Vitamina C

María observaba a su hijo retorciéndose y dándose vueltas toda la noche. Estaba muy oscuro en la choza donde vivían y María se sentía triste. Su esposo dormía cerca de ella y podía percibir el ritmo de su respiración ya que ella permanecía despierta. Hacía como cuatros meses que su hijo había caído en un pozo. Sufría de una manera terrible debilidad y no tenía energías para ayudar durante el día en las tareas y por las noches descansaba muy poco. María deseaba saber si esa falta de energía se debía a una herida que se produjo al caer al pozo. Tenía un corte grande en su pierna que había vendado pero sanaba muy lentamente.
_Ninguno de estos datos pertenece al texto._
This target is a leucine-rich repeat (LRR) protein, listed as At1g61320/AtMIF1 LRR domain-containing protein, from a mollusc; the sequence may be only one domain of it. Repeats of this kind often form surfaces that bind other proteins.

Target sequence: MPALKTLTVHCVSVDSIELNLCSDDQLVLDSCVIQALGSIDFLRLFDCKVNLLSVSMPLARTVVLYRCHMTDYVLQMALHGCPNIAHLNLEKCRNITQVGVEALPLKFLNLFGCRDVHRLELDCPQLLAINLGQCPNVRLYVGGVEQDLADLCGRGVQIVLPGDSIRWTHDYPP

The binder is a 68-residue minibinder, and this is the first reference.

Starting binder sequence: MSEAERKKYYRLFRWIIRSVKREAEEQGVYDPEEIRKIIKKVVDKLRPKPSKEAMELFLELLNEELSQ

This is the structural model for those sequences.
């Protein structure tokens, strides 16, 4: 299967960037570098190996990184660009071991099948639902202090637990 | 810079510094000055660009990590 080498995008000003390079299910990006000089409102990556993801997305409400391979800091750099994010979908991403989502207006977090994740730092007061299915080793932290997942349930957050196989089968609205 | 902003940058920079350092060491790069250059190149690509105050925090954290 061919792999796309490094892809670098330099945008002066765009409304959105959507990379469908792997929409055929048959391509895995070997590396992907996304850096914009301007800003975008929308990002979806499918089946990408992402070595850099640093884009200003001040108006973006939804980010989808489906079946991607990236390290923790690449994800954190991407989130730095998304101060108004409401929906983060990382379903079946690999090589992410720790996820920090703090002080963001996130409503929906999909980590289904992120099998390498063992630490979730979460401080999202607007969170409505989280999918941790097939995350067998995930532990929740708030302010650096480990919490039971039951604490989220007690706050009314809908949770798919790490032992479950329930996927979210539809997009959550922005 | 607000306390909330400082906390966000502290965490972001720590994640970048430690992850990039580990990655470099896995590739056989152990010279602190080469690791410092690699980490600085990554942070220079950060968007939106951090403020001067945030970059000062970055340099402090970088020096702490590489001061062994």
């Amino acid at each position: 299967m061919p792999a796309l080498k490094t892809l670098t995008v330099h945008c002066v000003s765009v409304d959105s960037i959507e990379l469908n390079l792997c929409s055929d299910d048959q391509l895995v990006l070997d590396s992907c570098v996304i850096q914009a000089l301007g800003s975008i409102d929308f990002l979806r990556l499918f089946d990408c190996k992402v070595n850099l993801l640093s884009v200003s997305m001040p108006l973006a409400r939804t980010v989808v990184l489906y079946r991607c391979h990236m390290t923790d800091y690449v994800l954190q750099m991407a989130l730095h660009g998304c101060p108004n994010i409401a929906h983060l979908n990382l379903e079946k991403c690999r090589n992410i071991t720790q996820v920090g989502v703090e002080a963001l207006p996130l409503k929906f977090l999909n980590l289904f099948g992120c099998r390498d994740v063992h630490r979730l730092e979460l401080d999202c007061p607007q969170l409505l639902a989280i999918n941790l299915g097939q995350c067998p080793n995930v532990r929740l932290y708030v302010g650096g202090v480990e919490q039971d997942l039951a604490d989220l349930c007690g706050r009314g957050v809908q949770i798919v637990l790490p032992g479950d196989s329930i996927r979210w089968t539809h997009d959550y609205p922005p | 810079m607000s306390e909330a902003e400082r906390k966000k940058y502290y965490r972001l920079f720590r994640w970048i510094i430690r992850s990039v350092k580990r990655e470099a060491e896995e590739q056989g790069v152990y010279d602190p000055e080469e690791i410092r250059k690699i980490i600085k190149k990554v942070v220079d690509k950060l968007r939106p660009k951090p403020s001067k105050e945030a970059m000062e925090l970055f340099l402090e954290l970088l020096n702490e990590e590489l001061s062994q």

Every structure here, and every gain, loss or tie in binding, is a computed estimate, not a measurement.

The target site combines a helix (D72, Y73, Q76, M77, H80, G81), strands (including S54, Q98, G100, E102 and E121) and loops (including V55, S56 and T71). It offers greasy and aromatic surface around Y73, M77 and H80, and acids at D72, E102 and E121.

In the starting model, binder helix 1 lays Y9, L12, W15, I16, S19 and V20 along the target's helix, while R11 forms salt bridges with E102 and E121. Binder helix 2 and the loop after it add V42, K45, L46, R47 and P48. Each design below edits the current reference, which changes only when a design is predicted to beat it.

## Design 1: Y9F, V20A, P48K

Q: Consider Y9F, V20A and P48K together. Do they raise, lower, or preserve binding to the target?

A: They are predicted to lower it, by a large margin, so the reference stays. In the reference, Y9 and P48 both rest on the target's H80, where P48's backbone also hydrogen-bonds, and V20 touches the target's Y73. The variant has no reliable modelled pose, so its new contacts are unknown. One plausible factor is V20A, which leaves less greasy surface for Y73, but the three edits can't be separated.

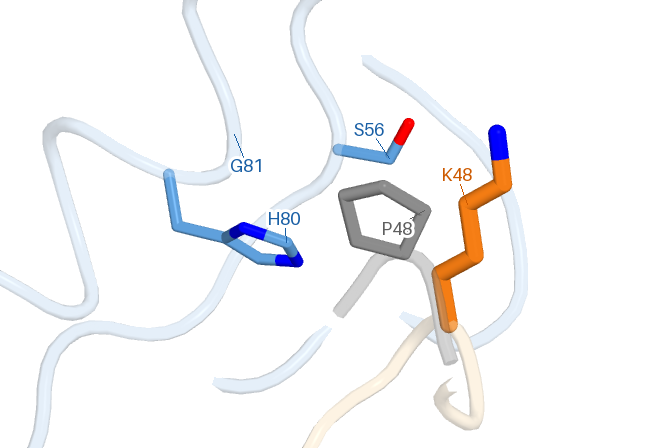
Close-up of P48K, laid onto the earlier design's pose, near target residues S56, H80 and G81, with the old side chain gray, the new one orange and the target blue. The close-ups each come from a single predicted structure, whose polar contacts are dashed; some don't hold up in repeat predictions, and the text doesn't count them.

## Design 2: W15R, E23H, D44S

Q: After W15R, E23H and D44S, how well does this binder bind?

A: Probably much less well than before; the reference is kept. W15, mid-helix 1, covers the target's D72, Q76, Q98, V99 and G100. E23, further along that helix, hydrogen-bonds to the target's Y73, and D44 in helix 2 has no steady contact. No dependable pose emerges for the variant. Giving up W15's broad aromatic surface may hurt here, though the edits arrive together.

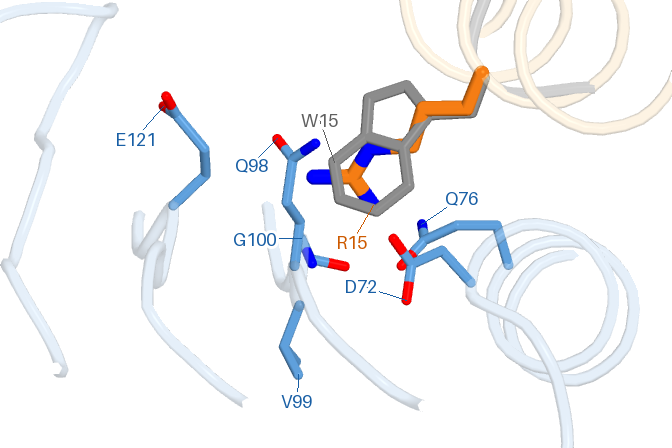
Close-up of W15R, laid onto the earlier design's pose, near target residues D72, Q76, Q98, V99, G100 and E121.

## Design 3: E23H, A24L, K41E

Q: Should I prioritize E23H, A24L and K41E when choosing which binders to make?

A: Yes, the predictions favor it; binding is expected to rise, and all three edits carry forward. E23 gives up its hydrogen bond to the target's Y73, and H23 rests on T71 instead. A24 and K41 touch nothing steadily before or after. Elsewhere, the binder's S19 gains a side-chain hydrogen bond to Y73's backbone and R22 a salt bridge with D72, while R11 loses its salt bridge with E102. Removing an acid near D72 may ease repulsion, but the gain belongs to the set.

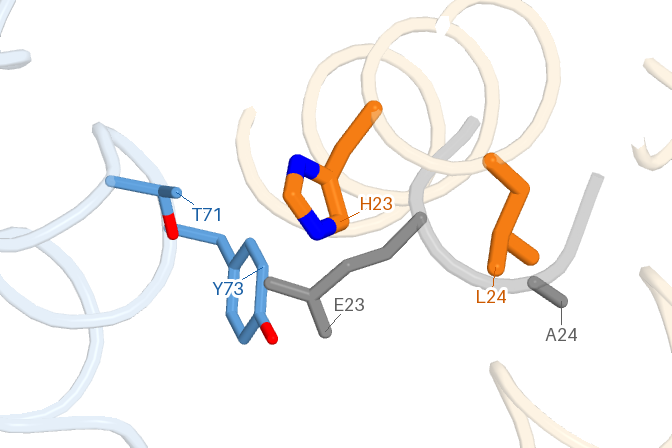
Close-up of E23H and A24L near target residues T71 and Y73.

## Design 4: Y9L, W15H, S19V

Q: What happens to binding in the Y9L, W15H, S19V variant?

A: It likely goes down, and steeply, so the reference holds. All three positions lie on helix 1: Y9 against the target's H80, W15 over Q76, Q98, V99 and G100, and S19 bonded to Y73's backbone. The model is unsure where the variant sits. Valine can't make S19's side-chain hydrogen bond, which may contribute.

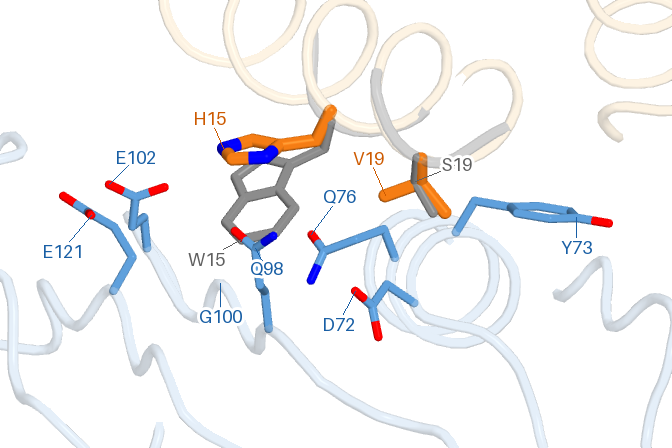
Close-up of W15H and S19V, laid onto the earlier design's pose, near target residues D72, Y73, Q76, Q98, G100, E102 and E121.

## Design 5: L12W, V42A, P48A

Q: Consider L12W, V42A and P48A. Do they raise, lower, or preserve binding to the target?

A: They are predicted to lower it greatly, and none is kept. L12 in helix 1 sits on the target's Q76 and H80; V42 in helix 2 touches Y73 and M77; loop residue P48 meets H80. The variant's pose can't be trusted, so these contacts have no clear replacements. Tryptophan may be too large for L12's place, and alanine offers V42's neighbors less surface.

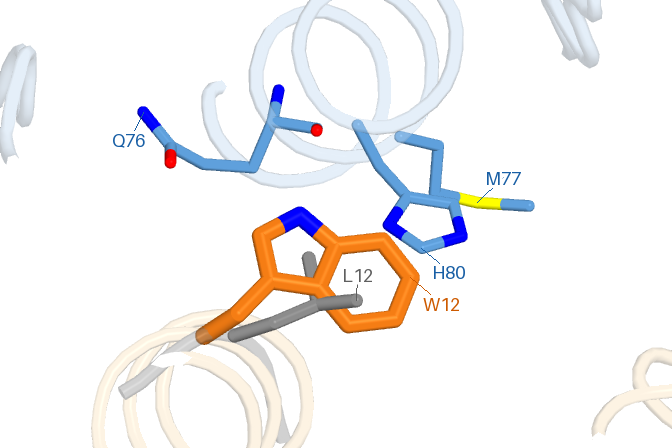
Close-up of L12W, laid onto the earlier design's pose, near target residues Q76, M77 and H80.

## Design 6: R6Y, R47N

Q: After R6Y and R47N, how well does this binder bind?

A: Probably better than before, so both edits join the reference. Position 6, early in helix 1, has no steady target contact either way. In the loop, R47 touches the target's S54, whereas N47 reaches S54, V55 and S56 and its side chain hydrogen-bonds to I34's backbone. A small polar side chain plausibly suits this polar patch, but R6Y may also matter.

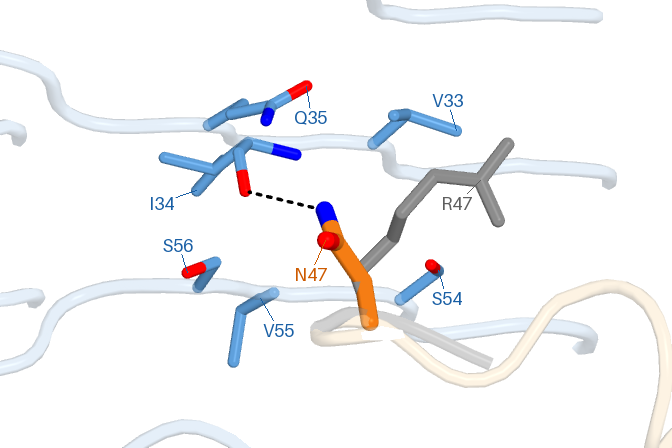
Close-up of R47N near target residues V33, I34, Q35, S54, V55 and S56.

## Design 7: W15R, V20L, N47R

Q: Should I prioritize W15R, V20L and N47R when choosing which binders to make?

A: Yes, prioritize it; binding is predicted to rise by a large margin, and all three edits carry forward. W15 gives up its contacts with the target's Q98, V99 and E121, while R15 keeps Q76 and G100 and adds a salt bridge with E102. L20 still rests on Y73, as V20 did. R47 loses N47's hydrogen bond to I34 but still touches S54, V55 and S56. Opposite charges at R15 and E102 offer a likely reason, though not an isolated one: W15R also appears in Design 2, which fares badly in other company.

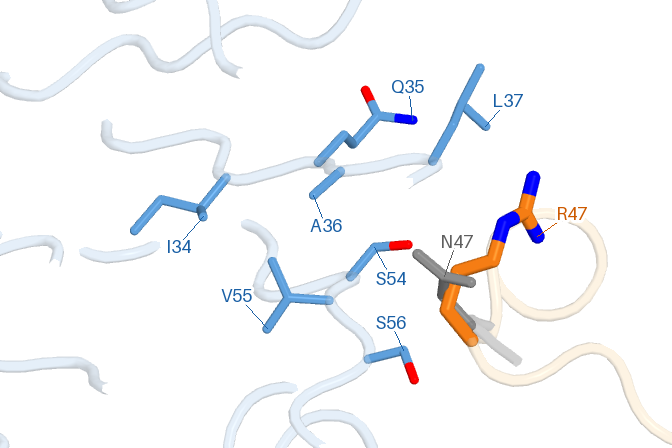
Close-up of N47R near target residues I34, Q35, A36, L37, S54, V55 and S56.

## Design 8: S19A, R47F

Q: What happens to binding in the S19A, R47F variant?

Algunos en la villa creían que David tenía una maldición, un espíritu que le hacia pasar mal.

Pasando las semanas llegó al lugar un servicio médico que montó una policlínica móvil para atender a quienes lo necesitaran. María y David asistieron temprano en la mañana pero era tal la fila de personas que llegaron a ser atendidos recién en la tarde de ese día.
Él médico moviendo la cabeza dijo a la madre que hacia tiempo no veía un caso así.
La mamá se preocupó más aún pero el doctor le dijo que se tranquilizara porque esa enfermedad tenía cura. Se debía a la falta de vitamina c.
Debido a la falta de esta vitamina su cuerpo desarrollo una enfermedad llamada escorbuto. Ese era el motivo por el cual la herida en la pierna demoraba en sanar. Es uno de los efectos de esa enfermedad.
Tenía otros síntomas como encías blandas y esponjosas, dolor en las piernas, hemorragias o sangrados bajo la piel, extrema debilidad,…
Eso parecería muy delicado; ¡pero el medico le dijo que no se preocupara!!!

Hay casos de personas con esta enfermedad que fallecen repentinamente. Pero David había sobrevivido y tenía fuerzas suficientes para salir adelante. El doctor le dijo que si tomaba mucha vitamina C cada día por siete días podría estar fuerte otra vez muy pronto.
Imagínate la alegría que sentiría su mamá.
Ella se apresuró a preguntarle al médico cual debía ser el tratamiento a seguir.
El le dijo: “Usted debe darle a su hijo mucha fruta cítrica como ser, naranjas, limones, limas, tangerinas y uvas. Y también vegetales que contengan vitamina C, entre ellos; tomate, brócoli, ajíes o morrones rojos y verdes, lechuga y otros vegetales en crudo.
También tiene otros frutos que puede darle como los mangos, papaya, melones, frutillas y otros frutos del bosque que también son buenos”.
También le aconsejó tomar té o agua preparada con hierbas que contienen vitamina C.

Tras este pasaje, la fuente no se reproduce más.